§ **WHAT TO WORK ON**:
Once a line is found to contain "MKYGYCFLCGKWSLLERHHIFGGAYRKKSEKYGLVVDLCGIECHREGPNAAHRNKETMDKLHQYGQKKYMCEHNANIDEFRQEFGKNYL", copy it out of the listing.

§ **MATERIAL SUPPLIED**:
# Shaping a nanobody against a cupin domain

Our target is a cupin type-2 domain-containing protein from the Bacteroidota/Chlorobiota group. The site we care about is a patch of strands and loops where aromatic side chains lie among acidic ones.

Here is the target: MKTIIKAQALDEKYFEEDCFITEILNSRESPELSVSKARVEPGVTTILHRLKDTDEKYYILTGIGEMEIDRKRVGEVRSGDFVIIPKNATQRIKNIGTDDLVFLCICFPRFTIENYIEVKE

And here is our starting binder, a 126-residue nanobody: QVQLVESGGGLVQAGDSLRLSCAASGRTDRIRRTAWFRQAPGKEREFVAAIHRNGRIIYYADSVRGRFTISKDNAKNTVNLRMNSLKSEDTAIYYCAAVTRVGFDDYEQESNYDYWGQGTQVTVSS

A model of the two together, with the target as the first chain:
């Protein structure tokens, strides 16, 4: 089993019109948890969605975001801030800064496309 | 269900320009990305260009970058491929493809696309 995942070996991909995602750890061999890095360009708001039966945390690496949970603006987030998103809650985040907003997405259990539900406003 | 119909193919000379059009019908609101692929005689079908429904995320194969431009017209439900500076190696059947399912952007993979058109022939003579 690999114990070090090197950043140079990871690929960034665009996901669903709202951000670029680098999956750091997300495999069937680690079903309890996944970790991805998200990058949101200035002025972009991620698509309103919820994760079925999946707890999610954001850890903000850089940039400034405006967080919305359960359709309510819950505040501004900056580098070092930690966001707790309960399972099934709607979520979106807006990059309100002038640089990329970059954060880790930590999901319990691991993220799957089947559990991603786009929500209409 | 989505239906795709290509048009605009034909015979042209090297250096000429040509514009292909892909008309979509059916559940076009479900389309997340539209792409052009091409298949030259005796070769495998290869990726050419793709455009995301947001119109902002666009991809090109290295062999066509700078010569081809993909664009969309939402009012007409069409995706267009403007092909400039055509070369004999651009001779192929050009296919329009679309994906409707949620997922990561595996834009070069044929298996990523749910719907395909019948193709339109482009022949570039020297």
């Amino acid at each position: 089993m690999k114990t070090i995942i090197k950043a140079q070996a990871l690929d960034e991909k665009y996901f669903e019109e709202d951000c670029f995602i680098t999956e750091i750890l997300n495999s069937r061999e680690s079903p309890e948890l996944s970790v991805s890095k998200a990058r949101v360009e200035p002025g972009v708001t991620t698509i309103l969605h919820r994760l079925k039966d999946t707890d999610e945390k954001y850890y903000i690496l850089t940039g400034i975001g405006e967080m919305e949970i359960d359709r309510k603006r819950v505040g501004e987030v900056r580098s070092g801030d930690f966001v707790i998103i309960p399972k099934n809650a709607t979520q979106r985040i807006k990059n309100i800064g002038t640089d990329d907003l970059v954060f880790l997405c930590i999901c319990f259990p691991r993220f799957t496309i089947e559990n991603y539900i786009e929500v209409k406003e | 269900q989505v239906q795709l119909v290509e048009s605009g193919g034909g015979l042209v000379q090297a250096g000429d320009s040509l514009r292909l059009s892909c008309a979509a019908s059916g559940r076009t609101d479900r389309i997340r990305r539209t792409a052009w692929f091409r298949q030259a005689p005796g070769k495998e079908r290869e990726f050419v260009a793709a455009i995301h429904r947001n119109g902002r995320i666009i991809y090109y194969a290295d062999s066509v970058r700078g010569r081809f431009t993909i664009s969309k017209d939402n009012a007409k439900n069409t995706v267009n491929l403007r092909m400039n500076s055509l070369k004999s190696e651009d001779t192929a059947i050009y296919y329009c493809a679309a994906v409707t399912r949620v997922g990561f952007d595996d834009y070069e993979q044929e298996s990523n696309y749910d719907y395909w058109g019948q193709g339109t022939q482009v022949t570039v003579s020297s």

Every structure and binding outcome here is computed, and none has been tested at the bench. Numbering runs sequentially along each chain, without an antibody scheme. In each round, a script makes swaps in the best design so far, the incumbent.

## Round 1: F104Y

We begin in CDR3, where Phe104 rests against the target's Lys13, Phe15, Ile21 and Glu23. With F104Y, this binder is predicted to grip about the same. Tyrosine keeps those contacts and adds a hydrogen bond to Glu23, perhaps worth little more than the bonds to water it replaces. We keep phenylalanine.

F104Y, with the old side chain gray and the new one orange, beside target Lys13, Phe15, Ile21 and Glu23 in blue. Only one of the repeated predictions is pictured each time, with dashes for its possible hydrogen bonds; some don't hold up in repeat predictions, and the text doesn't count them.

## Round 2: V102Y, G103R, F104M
---
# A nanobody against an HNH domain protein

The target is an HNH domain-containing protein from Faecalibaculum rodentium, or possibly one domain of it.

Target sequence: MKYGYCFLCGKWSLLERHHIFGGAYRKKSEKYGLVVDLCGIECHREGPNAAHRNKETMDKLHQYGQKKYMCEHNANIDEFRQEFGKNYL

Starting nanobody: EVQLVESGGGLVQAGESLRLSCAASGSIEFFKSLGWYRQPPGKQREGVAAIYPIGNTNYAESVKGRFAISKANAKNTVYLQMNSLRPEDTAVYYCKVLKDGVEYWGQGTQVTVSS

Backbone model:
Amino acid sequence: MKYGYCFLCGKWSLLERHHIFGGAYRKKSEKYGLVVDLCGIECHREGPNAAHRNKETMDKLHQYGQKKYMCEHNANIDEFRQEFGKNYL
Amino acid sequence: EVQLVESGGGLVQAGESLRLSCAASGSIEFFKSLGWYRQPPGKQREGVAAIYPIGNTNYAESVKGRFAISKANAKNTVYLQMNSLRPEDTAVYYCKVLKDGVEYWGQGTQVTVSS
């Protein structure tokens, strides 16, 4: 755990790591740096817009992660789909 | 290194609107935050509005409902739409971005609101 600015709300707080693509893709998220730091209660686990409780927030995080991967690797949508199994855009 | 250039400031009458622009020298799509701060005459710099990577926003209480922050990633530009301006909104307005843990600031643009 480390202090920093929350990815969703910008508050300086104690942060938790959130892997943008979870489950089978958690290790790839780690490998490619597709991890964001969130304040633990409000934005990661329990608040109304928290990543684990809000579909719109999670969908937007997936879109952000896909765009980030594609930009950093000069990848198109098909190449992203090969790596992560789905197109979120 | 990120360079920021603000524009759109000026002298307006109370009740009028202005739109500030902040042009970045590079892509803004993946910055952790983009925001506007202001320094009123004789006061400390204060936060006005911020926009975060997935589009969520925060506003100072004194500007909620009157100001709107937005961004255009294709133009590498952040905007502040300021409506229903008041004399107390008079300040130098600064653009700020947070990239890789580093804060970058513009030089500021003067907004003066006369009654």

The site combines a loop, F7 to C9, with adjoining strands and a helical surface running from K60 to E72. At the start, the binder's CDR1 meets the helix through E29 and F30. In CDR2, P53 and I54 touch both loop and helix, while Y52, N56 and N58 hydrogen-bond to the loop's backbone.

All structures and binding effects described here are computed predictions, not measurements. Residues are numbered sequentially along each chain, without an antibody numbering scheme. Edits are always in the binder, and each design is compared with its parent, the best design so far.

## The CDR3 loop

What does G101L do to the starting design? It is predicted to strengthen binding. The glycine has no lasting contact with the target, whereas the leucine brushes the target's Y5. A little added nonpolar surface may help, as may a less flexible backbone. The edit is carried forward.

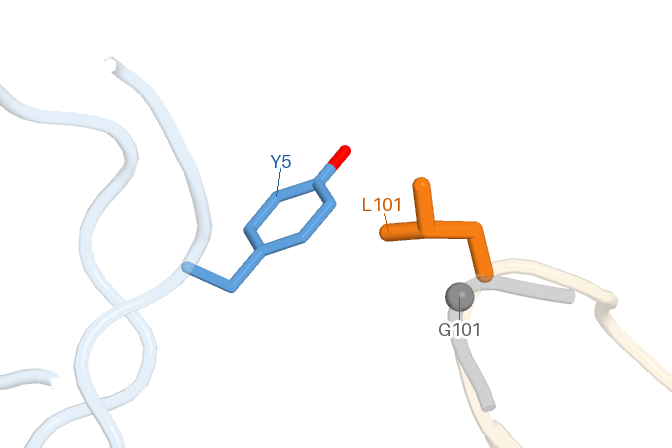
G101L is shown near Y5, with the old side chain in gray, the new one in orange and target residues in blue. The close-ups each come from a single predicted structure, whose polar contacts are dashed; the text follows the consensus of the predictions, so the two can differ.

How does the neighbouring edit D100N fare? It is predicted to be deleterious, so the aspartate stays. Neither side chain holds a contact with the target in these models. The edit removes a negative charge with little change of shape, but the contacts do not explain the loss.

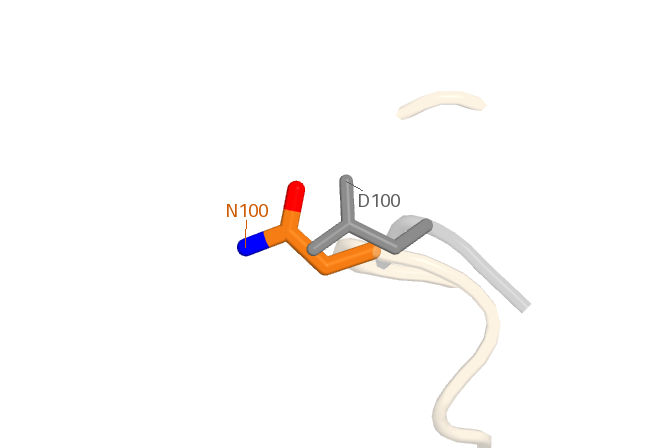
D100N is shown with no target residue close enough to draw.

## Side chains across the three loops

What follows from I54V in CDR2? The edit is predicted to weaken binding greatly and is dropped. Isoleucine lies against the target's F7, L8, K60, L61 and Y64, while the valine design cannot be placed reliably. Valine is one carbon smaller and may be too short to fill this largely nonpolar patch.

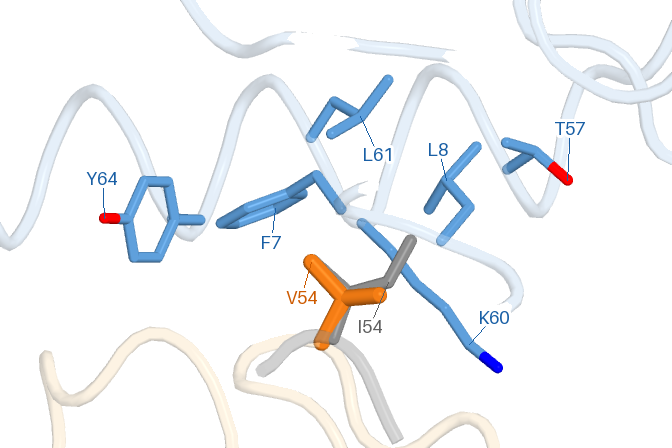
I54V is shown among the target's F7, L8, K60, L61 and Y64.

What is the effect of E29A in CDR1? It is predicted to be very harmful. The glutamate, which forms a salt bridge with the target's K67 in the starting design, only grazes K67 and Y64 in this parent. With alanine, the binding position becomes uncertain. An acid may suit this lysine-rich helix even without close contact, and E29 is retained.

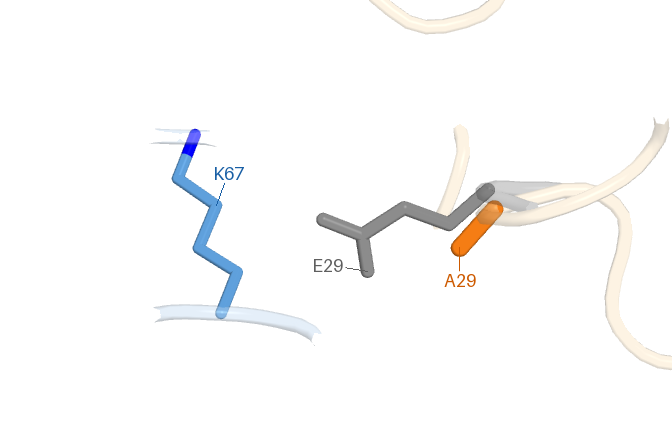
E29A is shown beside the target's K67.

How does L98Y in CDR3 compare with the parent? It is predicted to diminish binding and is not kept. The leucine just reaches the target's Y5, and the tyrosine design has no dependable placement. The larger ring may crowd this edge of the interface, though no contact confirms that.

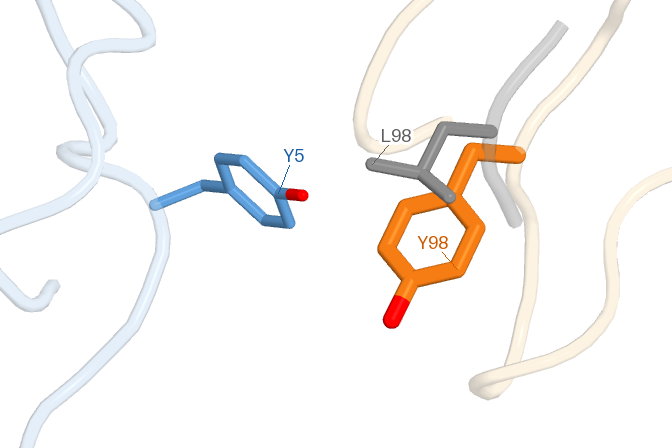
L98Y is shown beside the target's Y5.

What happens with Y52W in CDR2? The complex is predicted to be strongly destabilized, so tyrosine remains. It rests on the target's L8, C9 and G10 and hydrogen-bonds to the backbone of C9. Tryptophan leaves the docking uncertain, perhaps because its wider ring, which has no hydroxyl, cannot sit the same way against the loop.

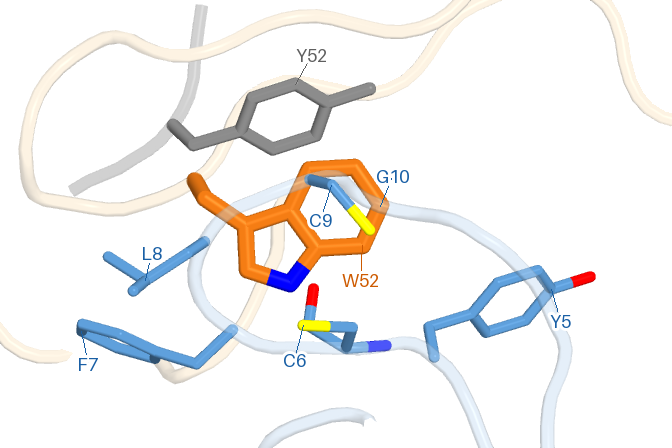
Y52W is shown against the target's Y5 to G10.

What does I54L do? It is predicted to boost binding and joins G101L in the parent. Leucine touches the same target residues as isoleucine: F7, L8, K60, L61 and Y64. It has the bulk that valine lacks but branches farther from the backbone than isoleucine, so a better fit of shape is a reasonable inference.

§ **SOLUTION BELOW**:
Target sequence: MKYGYCFLCGKWSLLERHHIFGGAYRKKSEKYGLVVDLCGIECHREGPNAAHRNKETMDKLHQYGQKKYMCEHNANIDEFRQEFGKNYL
Amino acid sequence: MKYGYCFLCGKWSLLERHHIFGGAYRKKSEKYGLVVDLCGIECHREGPNAAHRNKETMDKLHQYGQKKYMCEHNANIDEFRQEFGKNYL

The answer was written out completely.